START Data shown
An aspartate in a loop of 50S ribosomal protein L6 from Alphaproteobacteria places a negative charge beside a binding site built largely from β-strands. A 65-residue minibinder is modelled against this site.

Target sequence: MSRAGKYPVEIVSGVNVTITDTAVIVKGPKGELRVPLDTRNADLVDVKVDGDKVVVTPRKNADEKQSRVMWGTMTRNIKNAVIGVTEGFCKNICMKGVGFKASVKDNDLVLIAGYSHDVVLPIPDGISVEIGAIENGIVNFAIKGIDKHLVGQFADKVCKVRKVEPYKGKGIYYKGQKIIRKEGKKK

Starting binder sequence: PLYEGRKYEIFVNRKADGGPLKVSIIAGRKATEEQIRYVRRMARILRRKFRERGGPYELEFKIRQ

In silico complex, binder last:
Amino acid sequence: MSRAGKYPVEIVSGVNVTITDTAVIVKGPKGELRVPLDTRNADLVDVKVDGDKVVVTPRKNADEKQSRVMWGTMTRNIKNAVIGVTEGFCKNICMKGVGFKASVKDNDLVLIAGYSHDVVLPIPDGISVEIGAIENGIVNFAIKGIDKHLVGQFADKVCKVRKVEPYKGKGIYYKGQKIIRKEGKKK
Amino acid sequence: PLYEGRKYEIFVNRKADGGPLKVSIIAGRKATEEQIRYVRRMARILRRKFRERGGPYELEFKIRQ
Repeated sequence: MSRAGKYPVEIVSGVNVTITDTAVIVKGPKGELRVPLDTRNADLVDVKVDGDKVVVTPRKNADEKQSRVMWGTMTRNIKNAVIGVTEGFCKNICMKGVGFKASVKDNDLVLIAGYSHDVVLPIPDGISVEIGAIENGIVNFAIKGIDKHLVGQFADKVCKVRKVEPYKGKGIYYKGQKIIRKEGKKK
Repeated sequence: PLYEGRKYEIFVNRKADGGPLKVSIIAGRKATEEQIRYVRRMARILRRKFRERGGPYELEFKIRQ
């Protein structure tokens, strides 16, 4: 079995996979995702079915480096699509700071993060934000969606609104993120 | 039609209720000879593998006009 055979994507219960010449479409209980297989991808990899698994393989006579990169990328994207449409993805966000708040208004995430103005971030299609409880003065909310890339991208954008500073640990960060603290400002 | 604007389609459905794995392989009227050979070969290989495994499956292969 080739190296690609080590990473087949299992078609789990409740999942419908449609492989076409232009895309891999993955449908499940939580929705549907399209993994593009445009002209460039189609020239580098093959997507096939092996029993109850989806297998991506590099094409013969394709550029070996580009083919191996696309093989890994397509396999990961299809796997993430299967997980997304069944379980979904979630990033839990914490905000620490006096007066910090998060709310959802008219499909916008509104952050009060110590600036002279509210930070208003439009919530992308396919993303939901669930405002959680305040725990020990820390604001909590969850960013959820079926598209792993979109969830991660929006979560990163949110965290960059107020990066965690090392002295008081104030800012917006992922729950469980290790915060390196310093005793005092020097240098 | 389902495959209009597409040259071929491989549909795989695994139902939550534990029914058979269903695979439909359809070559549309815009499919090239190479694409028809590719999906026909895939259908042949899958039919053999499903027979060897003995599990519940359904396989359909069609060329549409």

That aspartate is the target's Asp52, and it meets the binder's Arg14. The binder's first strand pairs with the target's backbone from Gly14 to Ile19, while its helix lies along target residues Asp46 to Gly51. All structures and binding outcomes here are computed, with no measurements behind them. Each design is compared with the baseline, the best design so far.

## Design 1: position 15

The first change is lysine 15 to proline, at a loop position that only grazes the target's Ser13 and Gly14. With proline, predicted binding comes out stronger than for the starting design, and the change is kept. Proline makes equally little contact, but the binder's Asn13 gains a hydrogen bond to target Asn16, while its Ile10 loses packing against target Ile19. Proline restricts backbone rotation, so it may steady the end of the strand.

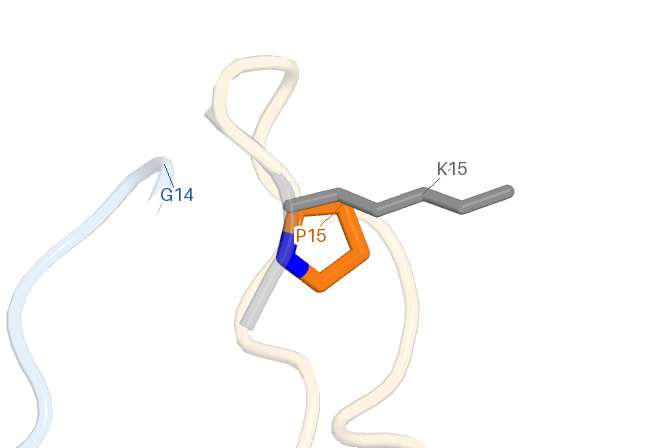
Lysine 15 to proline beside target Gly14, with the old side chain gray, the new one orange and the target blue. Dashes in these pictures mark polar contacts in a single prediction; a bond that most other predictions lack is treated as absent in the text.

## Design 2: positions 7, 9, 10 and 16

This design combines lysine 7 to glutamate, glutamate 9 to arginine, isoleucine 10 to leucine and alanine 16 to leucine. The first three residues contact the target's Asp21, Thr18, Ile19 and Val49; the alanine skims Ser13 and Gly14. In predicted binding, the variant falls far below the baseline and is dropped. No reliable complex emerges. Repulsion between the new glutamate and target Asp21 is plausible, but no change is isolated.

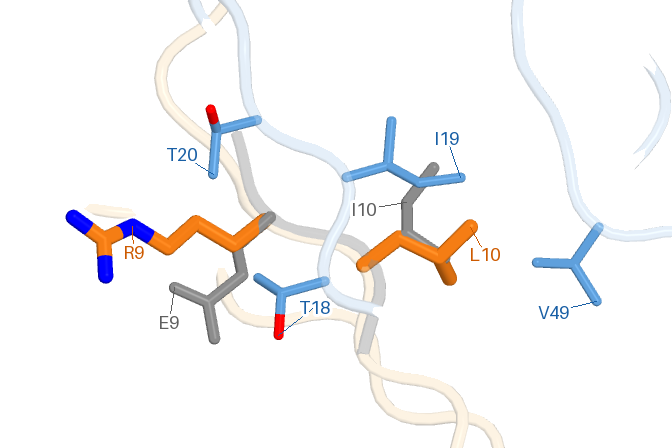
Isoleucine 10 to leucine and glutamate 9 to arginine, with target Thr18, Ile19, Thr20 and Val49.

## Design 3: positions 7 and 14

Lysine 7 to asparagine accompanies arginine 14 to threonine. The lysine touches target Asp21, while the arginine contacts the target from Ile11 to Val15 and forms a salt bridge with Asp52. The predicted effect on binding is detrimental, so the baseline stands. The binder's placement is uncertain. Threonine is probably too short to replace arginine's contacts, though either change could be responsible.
END Data shown
Check each line above for the string "acid", then copy the ones that have it.

Amino acid sequence: MSRAGKYPVEIVSGVNVTITDTAVIVKGPKGELRVPLDTRNADLVDVKVDGDKVVVTPRKNADEKQSRVMWGTMTRNIKNAVIGVTEGFCKNICMKGVGFKASVKDNDLVLIAGYSHDVVLPIPDGISVEIGAIENGIVNFAIKGIDKHLVGQFADKVCKVRKVEPYKGKGIYYKGQKIIRKEGKKK
Amino acid sequence: PLYEGRKYEIFVNRKADGGPLKVSIIAGRKATEEQIRYVRRMARILRRKFRERGGPYELEFKIRQ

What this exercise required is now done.